• **Work request**
In the entries below, find every line with the string "domain" and copy it.

• **Data listing**
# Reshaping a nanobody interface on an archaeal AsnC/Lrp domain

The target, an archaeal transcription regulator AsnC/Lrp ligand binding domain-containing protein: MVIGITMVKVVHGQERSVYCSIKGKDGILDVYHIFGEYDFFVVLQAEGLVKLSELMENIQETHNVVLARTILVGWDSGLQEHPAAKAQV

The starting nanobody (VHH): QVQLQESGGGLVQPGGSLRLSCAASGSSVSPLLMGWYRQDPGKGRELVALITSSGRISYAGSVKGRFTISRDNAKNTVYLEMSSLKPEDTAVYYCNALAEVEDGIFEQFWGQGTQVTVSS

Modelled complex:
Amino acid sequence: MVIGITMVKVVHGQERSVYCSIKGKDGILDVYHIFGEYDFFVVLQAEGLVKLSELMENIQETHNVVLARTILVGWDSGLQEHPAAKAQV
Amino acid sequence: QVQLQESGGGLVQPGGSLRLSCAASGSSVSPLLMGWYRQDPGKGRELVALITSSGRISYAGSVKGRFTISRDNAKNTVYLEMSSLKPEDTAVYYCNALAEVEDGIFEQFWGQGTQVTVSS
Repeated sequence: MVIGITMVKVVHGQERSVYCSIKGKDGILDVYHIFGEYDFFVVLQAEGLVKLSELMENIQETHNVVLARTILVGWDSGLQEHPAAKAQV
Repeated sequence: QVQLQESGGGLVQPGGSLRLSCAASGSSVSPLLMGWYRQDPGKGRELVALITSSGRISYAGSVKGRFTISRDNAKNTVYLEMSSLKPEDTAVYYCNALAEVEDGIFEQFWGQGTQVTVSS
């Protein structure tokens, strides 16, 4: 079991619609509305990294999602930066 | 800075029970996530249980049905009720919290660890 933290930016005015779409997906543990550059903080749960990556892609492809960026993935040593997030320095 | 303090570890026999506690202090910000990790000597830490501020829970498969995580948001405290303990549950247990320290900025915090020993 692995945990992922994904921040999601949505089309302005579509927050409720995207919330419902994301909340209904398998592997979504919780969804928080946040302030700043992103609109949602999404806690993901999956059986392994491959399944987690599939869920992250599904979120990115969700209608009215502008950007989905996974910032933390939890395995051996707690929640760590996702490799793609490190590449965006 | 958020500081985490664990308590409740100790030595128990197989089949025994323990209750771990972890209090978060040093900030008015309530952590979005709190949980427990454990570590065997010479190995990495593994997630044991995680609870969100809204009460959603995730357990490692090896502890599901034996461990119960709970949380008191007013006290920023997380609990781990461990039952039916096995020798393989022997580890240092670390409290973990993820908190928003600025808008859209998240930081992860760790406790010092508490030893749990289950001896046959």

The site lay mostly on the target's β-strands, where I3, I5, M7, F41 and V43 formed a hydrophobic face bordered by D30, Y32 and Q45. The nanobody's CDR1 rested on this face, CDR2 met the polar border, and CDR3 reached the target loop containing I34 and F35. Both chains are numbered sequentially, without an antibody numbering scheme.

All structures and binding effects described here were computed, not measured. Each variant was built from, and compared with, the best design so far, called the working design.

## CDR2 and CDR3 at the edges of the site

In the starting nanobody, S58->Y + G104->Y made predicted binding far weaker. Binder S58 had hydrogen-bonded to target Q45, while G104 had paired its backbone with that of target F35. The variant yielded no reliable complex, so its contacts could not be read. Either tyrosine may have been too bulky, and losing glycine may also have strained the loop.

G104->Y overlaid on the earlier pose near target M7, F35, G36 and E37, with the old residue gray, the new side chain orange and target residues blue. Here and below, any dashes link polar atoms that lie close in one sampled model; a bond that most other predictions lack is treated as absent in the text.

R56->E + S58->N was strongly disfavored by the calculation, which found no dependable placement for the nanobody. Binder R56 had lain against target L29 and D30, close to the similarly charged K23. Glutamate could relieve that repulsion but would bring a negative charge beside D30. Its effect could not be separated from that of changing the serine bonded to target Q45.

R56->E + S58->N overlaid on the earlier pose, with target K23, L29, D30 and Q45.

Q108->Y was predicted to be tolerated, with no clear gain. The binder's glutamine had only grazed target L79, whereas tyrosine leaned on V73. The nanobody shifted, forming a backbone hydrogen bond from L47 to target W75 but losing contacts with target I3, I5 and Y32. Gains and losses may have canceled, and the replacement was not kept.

...

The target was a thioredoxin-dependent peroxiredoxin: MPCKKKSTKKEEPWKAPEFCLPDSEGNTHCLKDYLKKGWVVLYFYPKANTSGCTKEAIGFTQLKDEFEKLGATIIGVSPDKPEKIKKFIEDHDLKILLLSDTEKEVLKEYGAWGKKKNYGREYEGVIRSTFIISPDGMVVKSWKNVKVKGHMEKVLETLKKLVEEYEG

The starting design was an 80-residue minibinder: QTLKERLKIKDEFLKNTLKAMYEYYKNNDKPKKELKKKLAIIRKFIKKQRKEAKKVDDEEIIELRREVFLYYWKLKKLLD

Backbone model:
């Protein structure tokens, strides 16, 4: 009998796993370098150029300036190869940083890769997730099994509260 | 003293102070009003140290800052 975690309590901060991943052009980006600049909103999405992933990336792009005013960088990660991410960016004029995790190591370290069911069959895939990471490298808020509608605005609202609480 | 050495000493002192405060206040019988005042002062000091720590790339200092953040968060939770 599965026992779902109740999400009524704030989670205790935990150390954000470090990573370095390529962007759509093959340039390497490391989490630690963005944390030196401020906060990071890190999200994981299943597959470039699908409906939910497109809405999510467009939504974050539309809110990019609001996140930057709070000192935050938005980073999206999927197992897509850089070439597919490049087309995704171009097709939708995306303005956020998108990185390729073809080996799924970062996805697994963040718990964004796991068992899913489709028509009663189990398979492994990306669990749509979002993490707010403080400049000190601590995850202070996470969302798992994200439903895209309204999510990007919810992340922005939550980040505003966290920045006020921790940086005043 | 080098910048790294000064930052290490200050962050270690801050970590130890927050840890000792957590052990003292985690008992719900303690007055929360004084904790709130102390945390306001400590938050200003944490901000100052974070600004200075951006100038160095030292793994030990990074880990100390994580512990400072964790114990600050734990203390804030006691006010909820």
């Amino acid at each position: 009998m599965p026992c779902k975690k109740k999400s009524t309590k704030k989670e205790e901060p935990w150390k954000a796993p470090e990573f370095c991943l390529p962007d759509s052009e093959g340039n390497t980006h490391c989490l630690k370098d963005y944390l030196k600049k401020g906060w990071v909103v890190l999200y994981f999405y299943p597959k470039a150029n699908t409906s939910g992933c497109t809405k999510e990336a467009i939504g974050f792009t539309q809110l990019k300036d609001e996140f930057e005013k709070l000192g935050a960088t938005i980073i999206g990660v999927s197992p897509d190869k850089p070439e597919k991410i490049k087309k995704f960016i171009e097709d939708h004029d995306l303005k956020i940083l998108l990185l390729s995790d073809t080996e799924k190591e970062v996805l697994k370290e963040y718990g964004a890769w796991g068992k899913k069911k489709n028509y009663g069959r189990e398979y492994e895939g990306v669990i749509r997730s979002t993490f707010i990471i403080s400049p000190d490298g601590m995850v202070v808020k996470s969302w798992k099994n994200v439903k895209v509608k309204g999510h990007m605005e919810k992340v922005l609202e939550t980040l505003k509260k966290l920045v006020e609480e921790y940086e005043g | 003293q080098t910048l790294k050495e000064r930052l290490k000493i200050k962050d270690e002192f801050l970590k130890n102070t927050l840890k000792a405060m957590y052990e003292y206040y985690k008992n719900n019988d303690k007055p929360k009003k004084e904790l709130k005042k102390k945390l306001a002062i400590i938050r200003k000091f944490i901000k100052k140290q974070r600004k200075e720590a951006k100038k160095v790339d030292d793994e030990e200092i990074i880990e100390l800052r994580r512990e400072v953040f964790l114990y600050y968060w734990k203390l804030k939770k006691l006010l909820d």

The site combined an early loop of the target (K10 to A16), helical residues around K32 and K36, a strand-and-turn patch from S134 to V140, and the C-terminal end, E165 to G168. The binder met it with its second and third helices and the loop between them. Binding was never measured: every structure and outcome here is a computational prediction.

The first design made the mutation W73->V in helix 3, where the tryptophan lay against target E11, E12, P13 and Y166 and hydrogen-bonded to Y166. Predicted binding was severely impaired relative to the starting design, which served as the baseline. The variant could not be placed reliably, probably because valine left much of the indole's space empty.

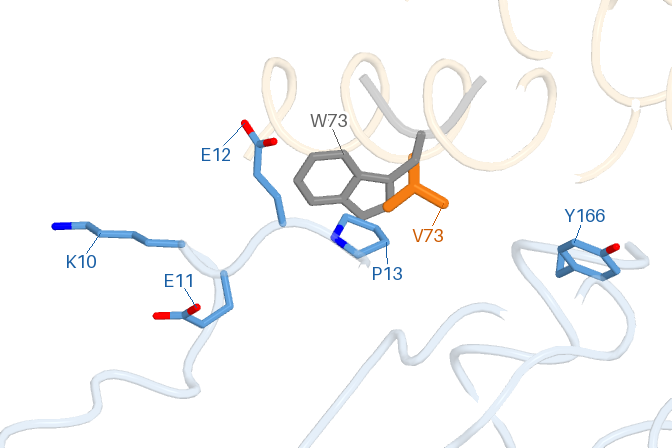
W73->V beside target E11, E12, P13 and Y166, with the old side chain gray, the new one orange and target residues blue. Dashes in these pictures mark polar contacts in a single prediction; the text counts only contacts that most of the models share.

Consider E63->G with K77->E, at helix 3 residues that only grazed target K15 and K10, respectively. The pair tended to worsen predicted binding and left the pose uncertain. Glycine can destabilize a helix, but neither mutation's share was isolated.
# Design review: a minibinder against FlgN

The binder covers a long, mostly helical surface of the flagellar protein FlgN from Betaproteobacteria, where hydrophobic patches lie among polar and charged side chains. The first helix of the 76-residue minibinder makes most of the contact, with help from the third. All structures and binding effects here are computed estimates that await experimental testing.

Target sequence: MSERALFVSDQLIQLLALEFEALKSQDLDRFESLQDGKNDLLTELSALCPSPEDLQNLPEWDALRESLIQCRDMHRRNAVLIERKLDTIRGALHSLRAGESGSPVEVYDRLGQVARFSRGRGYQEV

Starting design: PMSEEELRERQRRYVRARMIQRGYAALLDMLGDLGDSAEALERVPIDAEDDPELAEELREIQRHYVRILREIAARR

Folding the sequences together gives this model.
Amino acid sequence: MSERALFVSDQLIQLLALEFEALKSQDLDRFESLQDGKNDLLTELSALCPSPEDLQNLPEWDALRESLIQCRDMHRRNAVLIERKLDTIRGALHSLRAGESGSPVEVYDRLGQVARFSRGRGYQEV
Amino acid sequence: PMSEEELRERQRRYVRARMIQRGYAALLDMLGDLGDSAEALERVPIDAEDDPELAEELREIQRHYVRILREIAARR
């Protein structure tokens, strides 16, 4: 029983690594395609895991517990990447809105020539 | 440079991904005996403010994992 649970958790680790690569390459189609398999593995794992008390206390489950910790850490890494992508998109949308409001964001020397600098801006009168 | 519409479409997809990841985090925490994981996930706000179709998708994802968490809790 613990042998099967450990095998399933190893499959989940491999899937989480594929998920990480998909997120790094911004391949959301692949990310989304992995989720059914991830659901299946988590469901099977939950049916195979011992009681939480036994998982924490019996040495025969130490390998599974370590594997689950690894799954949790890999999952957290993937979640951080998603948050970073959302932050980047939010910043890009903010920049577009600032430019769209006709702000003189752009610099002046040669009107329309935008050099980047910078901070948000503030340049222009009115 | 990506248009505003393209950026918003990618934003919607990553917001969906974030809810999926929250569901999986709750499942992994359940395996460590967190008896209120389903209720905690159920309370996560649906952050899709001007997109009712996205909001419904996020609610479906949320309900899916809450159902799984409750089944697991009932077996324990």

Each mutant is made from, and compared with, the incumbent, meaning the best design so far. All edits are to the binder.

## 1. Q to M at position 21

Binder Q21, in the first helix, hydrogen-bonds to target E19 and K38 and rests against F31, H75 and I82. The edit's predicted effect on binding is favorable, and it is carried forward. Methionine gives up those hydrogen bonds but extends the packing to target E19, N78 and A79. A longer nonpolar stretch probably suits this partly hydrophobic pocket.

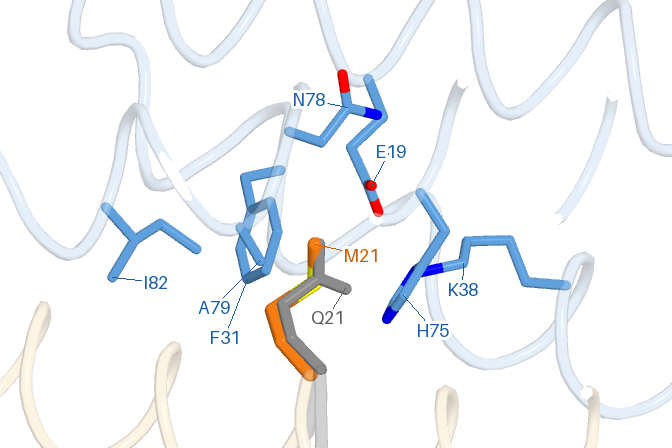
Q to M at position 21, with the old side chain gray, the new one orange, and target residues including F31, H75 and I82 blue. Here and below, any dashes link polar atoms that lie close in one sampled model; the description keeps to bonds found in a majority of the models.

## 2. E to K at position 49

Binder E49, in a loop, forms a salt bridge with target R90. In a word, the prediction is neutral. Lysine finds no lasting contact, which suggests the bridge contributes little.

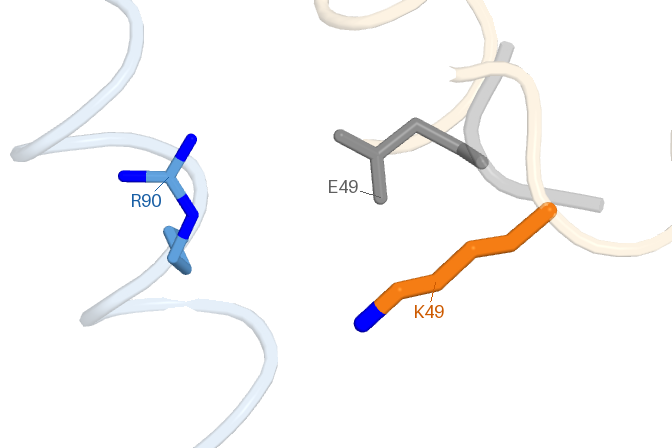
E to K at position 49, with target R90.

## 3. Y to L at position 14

• **Task solution**
# Reshaping a nanobody interface on an archaeal AsnC/Lrp domain
The target, an archaeal transcription regulator AsnC/Lrp ligand binding domain-containing protein: MVIGITMVKVVHGQERSVYCSIKGKDGILDVYHIFGEYDFFVVLQAEGLVKLSELMENIQETHNVVLARTILVGWDSGLQEHPAAKAQV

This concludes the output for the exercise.